L'Abbuffata
Mimmo Calopresti, apprezzato regista per "Preferisco il rumore del mare", firma "L'abbuffata", pellicola che si diverte a giocare con il Cinema e i luoghi comuni del mal costume italiano.

Tre ragazzi calabresi senza né arte né parte decidono di girare un film. Cominciando da vaghe e confuse dichiarazioni rubate ai passanti, dopo qualche tempo trovano una storia sufficientemente interessante: quella di una loro zia che aspetta il ritorno al paese di un vecchio amore americano. Così, per realizzare il film, i tre decidono di partire per Roma alla ricerca di un uomo che possa, in qualche modo, avere le sembianze descritte dall'anziana signora...

Pellicola sciatta, debole sul piano della trama, e dalla sceneggiatura talmente fragile da apparire risibile.

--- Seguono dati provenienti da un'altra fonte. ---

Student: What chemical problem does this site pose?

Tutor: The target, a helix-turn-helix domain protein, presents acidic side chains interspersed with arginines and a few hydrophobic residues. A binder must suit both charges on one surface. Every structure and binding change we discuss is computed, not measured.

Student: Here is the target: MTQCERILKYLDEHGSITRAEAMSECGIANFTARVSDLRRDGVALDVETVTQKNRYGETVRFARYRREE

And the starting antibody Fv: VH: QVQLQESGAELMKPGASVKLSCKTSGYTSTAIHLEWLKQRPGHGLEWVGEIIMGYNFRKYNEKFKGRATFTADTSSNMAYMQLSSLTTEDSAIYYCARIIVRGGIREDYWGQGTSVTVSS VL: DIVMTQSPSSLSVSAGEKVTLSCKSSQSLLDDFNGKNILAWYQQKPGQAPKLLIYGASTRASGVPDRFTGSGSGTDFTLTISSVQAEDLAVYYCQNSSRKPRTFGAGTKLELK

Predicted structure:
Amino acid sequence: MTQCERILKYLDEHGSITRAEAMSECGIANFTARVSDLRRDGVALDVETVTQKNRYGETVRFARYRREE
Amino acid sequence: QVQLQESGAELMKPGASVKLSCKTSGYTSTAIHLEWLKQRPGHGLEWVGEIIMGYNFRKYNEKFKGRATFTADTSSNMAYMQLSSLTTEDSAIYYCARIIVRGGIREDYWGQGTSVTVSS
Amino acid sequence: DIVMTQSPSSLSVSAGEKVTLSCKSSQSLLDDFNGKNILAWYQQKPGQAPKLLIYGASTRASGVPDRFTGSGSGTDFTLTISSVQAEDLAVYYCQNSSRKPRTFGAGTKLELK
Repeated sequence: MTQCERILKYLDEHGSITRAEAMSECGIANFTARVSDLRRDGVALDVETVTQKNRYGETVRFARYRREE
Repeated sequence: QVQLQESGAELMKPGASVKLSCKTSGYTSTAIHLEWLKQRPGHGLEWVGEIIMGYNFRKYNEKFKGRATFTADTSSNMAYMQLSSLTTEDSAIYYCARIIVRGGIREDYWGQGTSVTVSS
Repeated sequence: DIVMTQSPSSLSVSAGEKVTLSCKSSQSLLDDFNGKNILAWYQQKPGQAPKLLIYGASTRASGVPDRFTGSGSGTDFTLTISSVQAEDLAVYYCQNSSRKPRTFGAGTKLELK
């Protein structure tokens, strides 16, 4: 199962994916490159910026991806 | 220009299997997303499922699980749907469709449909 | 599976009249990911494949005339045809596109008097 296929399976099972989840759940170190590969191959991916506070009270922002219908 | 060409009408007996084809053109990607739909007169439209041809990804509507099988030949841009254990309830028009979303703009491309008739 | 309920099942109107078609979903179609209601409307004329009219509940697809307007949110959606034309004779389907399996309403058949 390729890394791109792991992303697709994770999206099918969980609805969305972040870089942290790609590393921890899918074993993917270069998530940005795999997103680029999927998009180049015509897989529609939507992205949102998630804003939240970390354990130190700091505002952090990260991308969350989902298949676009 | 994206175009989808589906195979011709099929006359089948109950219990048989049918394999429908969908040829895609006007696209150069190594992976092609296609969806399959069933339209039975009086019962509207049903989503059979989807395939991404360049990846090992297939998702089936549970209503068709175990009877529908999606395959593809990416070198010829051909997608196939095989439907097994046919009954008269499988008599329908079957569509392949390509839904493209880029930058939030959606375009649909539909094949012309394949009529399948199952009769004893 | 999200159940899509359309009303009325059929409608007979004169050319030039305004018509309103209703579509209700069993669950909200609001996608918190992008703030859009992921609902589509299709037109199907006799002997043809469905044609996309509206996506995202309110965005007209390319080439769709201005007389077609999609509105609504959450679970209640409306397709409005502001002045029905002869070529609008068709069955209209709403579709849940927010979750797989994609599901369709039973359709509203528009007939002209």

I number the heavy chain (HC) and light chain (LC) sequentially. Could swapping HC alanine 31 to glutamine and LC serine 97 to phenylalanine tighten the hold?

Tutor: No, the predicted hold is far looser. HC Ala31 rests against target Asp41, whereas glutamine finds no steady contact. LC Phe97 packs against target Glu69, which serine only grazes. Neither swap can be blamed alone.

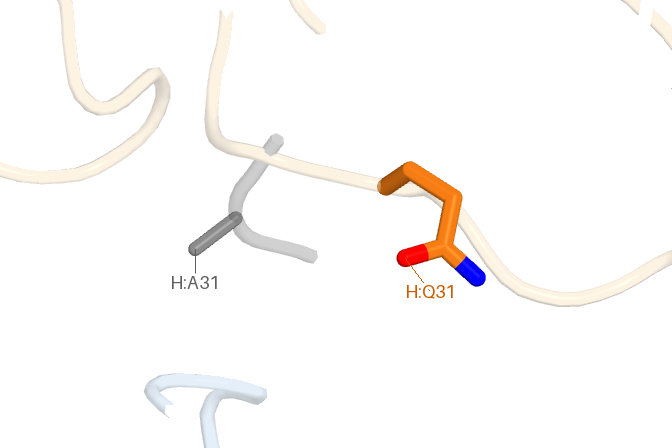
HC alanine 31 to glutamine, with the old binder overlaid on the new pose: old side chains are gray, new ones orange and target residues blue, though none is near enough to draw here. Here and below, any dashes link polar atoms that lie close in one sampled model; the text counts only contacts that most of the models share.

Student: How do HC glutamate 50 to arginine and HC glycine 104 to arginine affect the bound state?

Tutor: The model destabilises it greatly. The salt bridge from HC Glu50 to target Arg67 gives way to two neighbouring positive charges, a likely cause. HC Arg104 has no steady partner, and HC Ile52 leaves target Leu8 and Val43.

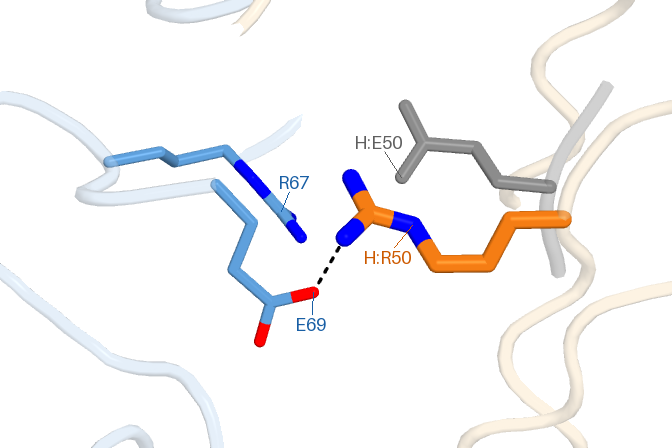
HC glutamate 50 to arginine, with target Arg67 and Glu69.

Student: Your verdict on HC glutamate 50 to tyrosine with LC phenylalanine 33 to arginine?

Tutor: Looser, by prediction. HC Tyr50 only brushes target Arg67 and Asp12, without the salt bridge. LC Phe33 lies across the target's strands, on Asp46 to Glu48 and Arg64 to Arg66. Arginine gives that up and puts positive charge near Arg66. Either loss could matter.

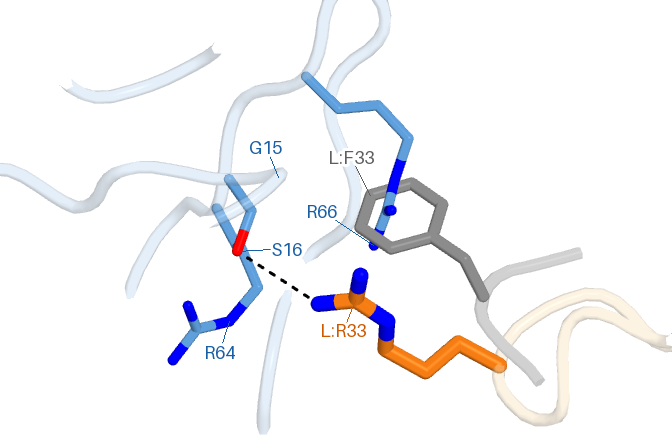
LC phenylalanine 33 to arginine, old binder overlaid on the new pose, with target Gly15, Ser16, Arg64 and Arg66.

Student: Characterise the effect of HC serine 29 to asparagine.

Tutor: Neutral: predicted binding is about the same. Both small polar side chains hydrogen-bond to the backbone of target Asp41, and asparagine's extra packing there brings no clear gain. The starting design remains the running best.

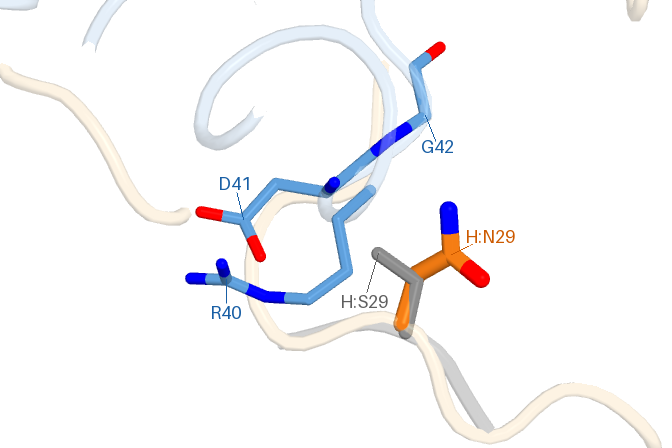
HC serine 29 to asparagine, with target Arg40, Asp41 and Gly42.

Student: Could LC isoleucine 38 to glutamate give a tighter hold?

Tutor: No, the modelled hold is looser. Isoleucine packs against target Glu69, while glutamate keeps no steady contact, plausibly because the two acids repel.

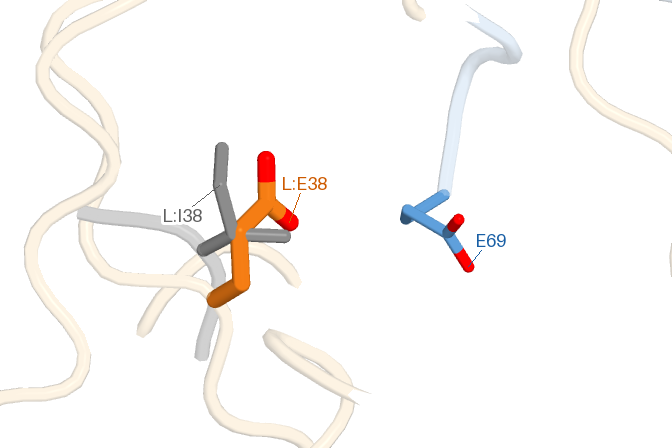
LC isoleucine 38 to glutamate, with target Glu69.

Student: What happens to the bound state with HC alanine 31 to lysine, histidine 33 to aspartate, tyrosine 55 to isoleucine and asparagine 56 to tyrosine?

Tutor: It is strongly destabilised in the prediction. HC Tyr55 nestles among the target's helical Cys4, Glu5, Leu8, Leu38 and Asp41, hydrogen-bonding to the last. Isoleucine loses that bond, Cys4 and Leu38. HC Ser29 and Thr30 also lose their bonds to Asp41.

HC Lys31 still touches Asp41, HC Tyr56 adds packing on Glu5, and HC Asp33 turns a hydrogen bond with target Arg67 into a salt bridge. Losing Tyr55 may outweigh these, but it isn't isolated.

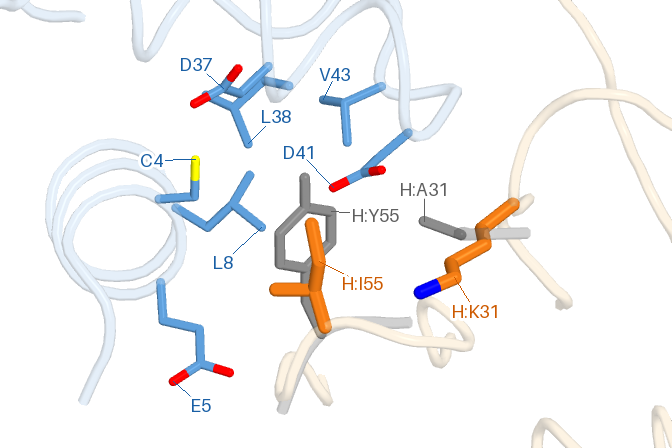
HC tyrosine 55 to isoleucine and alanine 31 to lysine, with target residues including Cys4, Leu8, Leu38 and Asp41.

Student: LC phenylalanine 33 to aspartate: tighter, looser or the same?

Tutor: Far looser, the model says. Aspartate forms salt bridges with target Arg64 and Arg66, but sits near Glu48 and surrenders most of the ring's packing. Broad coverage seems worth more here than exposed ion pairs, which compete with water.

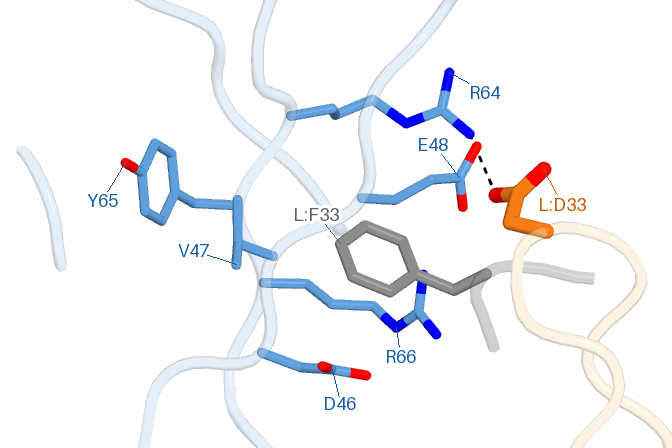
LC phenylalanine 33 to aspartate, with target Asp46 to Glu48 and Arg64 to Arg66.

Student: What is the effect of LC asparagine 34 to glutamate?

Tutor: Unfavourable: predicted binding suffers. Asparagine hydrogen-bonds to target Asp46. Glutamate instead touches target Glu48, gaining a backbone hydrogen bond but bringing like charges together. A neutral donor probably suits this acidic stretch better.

Calopresti tenta un esperimento davvero interessante, un film nel film, ma con risultati pessimi.
Che sia un film poco convincente si capisce dai primi minuti in cui vediamo Diego Abatantuono interpretare il ruolo di un vecchio regista in declino che disquisisce, senza alcuna ragione, su Ulisse e Omero.
Si prosegue poi con immagini confuse riprese dalla telecamera a mano usata dai tre ragazzi, che riescono bene nel rispecchiare una gioventù che non ha nulla da dire al mondo, e che cercano invano, e senza metodo, una qualunque ispirazione per il loro film. Si arriva dunque, dopo un'altra “dose” di dialoghi aventi come tema "...quanto era bello il Cinema di Mastroianni e Rossellini", al viaggio dei tre a Roma. Il massimo della nausea si avverte quando compare Flavia Vento sullo schermo, e subito dopo, quando Calopresti ci mostra un finto reality che altro non vuole che ricordarci quanto la nostra televisione sia sciocca. Ma non basta, e il regista confida che abbiate ancora un poco di energia per ammirare Gerard Depardieu giungere in Calabria, partecipare ad un cenone in suo onore, e morire davanti la televisione che trasmette Bruno Vespa. Nel frattempo noi invece, abbiamo già digerito un insostenibile Nino Frassica nel ruolo "serio" di un professore di inglese, e una storia d'amore da fotoromanzo. Calamità.
Si finisce per ridere, ma per non piangere di fronte l'ennesima pellicola che non serviva al cinema italiano. Una inutile riproposta di luoghi comuni che, al contrario del signor Calopresti, noi crediamo non appartenere più né all’Italia, né al cinema italiano. Forse è il caso di dire basta a queste pellicole. Davvero.
Il film “L’abbuffata” sarà pure ironico, col beneficio del dubbio, ma risulta soprattutto pretestuoso e profondamente privo di ispirazione.
In una parola: insignificante.

La frase: "...Ma ‘o dobbiamo proprio fare usto film?...".